The project received vital seed funding from the Daedalus Fund for Innovation, a unique de-risking program of Weill Cornell Medicine Enterprise Innovation, as well as from Weill Cornell Medicine’s Department of Anesthesiology. The Cornell Center for Technology Licensing subsequently licensed BP4L-18:1:1 to Akelos, Inc., a development-stage biotech company spun off from Dr.

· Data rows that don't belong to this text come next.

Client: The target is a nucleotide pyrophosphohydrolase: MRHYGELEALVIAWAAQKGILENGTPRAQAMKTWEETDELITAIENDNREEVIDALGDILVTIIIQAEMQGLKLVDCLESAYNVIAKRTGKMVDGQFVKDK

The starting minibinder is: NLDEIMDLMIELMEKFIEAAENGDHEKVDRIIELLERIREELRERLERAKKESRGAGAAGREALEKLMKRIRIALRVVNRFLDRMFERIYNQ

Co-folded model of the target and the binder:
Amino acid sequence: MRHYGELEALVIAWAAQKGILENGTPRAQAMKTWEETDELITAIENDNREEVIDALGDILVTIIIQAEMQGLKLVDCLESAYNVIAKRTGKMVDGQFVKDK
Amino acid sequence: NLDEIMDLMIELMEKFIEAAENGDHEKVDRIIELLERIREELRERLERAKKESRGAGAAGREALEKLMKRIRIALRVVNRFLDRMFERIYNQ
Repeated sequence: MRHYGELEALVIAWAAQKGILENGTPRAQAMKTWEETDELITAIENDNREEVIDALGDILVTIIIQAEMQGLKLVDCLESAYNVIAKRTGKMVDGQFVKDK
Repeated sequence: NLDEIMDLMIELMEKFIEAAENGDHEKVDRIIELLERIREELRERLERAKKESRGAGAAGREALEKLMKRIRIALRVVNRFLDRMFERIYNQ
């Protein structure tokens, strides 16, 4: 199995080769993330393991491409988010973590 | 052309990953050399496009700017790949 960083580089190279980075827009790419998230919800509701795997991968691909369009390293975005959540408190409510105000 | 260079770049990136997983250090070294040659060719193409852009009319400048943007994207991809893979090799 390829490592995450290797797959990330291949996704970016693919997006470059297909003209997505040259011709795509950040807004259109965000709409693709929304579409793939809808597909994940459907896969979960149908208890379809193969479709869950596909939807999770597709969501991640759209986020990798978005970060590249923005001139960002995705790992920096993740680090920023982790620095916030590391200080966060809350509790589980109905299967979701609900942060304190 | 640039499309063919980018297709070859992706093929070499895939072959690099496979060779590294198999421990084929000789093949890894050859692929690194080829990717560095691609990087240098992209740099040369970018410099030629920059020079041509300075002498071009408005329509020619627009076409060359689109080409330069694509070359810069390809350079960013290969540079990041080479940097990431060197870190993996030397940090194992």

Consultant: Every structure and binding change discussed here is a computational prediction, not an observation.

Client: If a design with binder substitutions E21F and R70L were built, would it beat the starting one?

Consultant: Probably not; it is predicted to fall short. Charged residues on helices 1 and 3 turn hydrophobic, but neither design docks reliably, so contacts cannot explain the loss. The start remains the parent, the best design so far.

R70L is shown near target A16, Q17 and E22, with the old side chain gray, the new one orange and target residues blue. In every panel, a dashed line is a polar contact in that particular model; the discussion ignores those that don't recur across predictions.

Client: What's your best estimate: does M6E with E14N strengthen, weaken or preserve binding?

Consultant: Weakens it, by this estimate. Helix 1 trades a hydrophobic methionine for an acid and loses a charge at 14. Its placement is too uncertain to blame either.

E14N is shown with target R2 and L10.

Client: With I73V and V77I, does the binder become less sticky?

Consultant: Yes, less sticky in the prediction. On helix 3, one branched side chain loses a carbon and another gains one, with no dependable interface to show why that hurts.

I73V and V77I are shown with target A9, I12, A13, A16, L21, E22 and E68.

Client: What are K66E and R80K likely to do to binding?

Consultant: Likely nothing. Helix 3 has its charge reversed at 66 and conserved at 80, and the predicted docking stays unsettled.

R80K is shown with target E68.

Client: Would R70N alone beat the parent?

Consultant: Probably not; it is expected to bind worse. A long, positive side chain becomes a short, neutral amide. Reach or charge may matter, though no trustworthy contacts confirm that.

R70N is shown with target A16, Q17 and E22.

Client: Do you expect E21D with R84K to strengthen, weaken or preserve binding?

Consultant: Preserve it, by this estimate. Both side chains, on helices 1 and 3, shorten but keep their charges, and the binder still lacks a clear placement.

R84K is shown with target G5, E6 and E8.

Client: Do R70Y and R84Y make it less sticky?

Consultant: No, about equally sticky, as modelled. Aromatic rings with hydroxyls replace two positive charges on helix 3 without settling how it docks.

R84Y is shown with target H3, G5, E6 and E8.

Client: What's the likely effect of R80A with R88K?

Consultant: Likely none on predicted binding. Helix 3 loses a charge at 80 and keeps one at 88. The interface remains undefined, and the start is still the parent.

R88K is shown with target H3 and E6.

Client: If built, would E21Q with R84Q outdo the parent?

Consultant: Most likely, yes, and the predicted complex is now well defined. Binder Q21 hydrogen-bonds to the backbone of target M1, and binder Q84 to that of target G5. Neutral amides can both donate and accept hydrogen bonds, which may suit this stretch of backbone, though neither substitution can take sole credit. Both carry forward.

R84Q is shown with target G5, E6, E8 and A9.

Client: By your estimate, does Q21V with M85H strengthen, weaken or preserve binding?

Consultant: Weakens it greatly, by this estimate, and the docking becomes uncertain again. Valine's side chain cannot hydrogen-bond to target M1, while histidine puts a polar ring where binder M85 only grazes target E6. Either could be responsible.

Goldstein’s laboratory in 2018 with the assistance of Weill Cornell Medicine’s innovation ecosystem, to expedite the further development and commercialization of this novel technology.
“The results described in this high impact study exemplify the critical role played by the Daedalus Fund for Innovation, whose mission is to upgrade early-stage technologies and accelerate translation to the point at which they are considered partnership ready and attractive candidates for licensing and commercial development,” said Larry Schlossman, managing director of the Office of BioPharma Alliances and Research Collaborations, who launched and oversees the Daedalus Fund for Innovation. “We look forward to this asset achieving its next value inflection and progressing through each stage of development and commercialization.”
In addition to advancing BP4L-18:1:1 toward human clinical trials, with funding from the National Institutes of Health and Weill Cornell Medicine’s Department of Anesthesiology, Akelos and the research team are investigating strategies for more selectively and potently targeting HCN1 channels.
“Our BP4L-18:1:1 drug candidate has the potential to transform the treatment landscape for millions of people who live with chronic neuropathic pain,” said Akelos founder Dr. Steven Fox. “Unlike addictive narcotics, this molecule actually treats pain at its root cause without any damaging side effects. This milestone study demonstrates vital proof-of-concept and represents a burgeoning new frontier in therapeutics.”